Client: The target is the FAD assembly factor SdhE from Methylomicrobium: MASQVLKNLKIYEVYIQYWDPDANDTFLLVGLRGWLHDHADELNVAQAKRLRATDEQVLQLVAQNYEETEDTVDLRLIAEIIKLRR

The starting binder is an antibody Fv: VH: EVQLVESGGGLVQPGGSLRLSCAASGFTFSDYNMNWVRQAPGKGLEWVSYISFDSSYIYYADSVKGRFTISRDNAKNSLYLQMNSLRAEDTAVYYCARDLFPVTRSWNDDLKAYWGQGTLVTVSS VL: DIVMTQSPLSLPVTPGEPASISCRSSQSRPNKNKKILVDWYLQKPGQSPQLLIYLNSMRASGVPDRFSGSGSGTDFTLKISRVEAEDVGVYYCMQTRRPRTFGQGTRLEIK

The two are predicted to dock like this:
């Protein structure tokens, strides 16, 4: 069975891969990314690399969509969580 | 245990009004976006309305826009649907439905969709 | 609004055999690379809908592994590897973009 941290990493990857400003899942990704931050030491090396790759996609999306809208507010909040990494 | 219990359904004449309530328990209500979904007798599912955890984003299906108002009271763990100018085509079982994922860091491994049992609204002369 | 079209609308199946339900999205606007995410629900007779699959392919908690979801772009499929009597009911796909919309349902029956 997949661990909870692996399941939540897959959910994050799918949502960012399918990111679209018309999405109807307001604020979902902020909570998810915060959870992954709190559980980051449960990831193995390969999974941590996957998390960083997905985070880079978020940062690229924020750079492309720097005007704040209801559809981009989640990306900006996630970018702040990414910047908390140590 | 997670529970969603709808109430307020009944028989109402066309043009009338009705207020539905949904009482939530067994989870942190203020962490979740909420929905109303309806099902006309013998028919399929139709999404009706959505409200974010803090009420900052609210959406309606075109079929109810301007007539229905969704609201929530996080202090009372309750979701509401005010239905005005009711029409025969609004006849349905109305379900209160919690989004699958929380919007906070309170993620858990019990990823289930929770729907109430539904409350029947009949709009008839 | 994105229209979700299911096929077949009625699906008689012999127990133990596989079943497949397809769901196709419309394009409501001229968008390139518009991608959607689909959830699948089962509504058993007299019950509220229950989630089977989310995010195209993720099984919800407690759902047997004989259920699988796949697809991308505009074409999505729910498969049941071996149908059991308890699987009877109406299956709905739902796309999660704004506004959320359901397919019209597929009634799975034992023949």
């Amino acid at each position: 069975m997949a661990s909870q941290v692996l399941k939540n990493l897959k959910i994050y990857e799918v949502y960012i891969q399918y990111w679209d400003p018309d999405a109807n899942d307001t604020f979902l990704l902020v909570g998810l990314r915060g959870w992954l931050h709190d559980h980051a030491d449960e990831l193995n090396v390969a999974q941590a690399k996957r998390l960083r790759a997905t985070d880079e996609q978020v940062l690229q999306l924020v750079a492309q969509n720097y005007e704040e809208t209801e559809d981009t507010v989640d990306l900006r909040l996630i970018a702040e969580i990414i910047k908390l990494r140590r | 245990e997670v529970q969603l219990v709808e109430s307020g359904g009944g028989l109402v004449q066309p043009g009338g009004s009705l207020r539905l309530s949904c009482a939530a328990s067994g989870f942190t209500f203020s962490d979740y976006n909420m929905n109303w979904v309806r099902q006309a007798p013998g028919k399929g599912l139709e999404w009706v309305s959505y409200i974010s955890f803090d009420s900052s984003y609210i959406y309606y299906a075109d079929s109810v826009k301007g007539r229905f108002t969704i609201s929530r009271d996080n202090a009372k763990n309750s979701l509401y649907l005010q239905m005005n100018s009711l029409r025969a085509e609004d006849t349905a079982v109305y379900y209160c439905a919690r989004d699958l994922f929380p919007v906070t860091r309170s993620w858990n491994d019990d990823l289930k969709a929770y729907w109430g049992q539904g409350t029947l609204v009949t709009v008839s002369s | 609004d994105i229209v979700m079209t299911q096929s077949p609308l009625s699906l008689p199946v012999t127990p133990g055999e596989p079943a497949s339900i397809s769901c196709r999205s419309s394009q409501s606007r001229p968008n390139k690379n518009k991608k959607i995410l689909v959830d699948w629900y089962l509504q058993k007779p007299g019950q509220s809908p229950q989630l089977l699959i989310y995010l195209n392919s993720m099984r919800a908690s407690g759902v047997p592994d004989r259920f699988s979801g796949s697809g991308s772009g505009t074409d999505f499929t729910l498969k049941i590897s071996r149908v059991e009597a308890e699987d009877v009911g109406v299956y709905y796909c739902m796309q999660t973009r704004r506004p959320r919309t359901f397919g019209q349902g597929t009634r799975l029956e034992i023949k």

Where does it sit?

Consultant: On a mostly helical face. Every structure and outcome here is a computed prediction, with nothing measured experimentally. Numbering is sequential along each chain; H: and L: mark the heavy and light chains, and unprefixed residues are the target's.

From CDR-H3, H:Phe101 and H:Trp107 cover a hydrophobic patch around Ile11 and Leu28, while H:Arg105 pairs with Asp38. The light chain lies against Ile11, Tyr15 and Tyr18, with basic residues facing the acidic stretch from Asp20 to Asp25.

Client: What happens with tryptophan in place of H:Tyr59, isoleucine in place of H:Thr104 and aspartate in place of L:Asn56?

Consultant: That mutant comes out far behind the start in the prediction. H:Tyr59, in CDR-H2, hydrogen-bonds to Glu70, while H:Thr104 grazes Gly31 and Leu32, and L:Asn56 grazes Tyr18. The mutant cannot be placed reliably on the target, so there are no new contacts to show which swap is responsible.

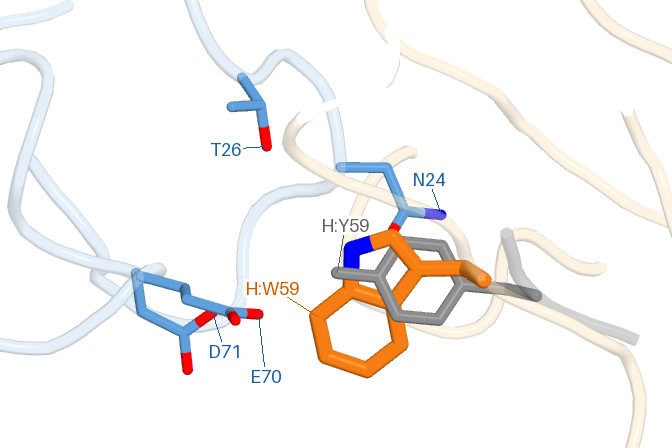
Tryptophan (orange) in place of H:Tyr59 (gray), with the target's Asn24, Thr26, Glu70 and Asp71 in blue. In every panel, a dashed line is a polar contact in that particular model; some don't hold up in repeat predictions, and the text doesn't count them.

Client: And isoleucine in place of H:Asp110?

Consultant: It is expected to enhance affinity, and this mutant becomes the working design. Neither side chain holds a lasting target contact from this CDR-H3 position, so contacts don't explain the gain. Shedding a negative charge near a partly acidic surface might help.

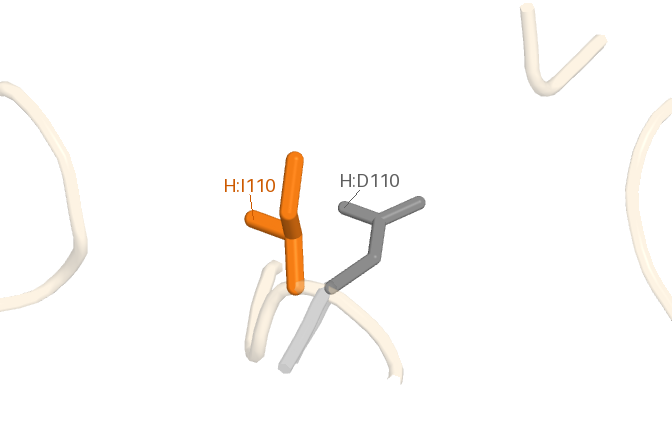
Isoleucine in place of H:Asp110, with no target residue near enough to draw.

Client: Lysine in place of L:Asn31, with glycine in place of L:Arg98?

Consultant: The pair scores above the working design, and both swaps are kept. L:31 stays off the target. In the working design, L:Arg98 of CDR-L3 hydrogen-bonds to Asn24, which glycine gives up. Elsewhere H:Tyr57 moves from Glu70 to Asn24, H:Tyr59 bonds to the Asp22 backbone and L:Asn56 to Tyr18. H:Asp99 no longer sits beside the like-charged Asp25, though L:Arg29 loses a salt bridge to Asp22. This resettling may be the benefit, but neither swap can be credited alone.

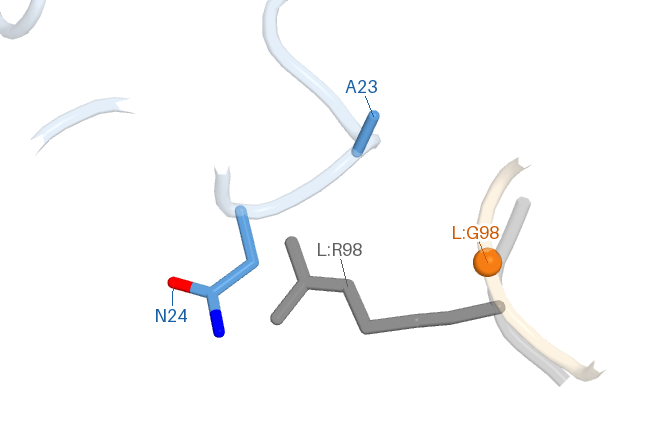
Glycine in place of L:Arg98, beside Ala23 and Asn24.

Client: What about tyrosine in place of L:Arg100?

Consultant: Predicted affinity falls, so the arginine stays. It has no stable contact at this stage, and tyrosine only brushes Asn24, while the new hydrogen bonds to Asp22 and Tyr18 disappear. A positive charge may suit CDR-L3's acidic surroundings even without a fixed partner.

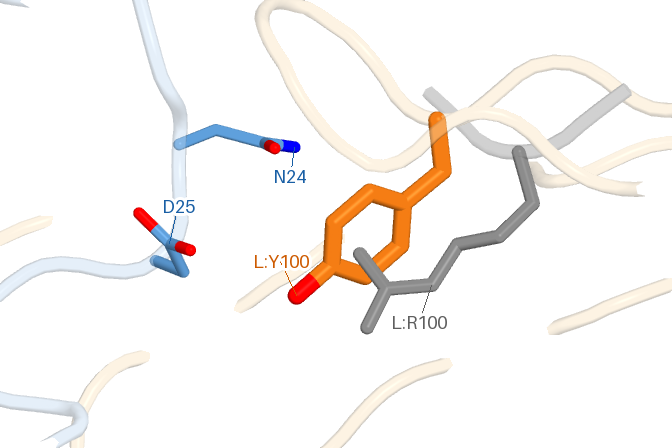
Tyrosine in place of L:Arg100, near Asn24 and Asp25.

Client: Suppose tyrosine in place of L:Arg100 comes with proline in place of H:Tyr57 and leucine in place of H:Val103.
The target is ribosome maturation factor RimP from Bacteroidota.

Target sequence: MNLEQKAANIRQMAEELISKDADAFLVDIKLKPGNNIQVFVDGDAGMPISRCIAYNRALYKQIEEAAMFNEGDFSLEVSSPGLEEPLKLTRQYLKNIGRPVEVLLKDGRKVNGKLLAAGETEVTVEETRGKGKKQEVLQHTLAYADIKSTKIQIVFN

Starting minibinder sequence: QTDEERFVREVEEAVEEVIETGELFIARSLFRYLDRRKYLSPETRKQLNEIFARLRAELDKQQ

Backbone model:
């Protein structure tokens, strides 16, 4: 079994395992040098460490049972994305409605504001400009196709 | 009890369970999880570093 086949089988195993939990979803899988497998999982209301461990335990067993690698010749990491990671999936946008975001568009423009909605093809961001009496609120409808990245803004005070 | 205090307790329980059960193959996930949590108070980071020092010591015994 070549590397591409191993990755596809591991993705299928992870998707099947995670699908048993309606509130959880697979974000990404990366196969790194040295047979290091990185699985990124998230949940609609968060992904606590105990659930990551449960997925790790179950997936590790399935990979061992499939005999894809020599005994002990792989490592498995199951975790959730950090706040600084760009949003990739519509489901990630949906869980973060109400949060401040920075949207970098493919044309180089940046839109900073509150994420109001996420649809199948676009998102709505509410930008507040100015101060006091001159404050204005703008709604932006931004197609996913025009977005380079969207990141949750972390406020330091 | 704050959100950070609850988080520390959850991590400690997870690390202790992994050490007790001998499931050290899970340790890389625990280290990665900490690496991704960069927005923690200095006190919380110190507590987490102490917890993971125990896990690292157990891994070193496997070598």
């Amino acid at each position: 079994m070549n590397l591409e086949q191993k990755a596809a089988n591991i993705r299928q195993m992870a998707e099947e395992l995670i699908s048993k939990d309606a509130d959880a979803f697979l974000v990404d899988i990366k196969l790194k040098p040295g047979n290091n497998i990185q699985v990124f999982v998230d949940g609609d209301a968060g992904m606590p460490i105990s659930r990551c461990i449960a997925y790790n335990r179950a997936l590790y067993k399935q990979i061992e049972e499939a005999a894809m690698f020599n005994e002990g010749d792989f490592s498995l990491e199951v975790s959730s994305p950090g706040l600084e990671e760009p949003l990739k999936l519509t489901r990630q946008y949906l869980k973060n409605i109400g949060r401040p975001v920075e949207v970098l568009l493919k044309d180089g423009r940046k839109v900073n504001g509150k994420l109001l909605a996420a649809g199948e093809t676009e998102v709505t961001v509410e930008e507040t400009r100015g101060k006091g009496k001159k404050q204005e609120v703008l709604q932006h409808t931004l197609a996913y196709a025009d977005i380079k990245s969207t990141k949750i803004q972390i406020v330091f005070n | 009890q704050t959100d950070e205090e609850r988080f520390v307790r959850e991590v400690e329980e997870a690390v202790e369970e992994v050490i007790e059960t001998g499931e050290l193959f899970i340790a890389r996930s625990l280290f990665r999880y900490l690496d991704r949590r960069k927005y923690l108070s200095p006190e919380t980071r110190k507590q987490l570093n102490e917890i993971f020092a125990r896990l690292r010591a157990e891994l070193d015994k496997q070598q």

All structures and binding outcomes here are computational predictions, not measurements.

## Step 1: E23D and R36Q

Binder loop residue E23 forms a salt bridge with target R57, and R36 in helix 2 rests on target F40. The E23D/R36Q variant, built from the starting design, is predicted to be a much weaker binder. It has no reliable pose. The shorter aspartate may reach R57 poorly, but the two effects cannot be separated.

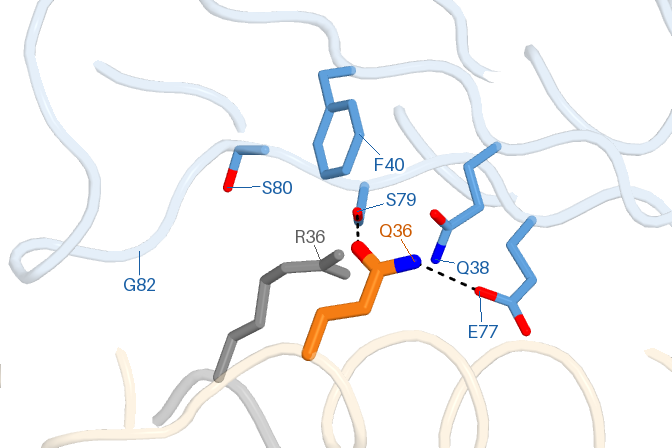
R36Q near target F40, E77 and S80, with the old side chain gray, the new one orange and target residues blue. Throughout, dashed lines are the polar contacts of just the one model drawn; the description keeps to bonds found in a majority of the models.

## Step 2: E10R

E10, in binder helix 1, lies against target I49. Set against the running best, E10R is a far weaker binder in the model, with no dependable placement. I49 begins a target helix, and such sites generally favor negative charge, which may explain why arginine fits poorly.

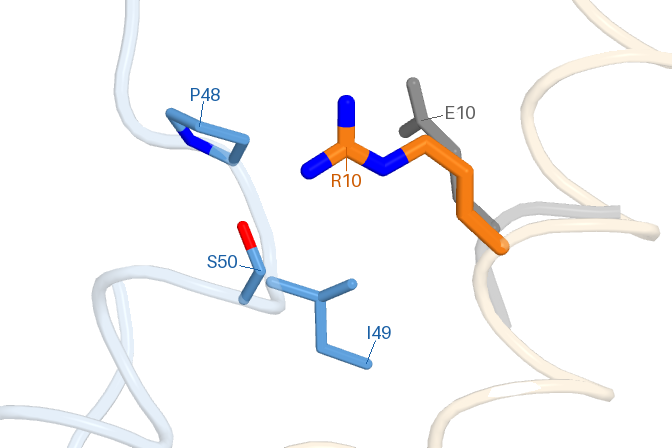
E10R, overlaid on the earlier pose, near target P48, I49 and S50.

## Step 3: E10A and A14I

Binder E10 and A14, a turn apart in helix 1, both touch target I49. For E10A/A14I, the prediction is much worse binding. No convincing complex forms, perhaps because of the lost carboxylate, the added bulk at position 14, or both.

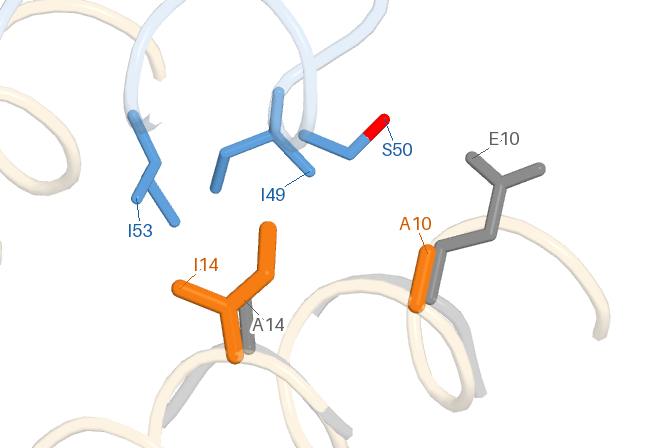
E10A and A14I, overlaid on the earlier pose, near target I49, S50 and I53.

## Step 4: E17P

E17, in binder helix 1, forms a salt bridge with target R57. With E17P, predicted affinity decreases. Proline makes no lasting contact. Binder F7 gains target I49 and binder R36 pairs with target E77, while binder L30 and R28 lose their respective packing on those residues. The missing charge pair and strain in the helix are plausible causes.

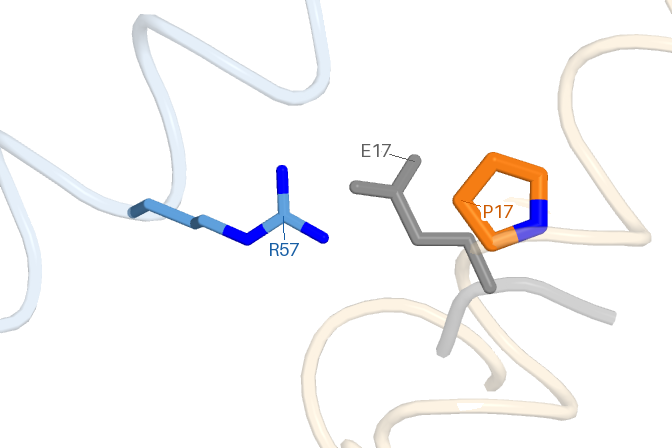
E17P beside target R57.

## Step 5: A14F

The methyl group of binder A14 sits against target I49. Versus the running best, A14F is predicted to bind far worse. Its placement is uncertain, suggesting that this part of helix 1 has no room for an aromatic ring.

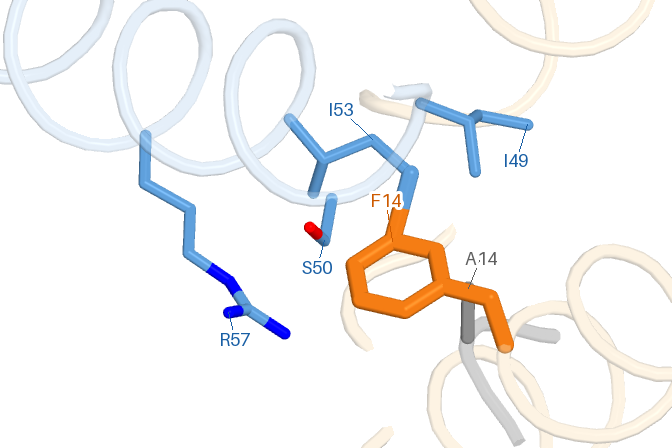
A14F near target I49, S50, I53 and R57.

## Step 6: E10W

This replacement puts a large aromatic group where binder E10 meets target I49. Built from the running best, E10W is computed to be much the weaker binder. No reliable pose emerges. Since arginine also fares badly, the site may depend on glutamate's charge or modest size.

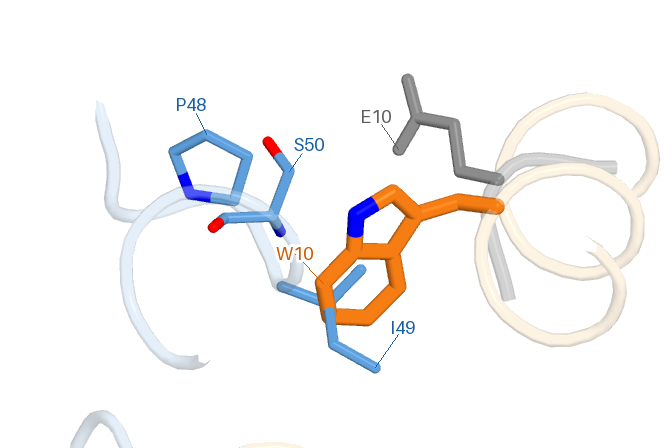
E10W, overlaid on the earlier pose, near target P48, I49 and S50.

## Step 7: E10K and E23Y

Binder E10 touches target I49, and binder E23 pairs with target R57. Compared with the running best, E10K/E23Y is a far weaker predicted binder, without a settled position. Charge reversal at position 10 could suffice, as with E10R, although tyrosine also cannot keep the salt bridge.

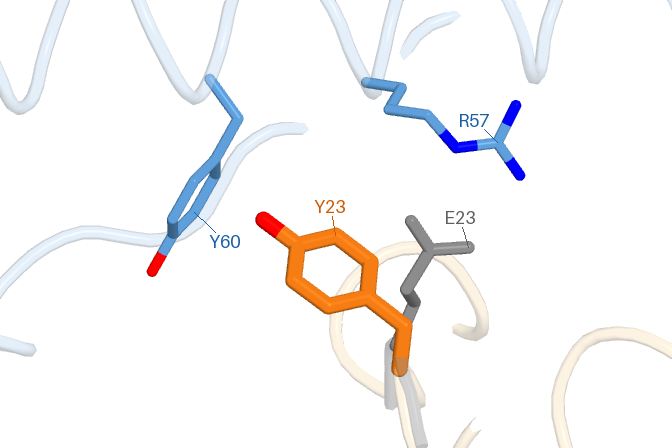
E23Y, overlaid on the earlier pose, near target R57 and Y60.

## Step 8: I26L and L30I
# # # # # # #
> Assignment: Which lines of the data include the string "earlier"? Find them and copy each one.

> Task solution:
E10R, overlaid on the earlier pose, near target P48, I49 and S50.
E10A and A14I, overlaid on the earlier pose, near target I49, S50 and I53.
E10W, overlaid on the earlier pose, near target P48, I49 and S50.
E23Y, overlaid on the earlier pose, near target R57 and Y60.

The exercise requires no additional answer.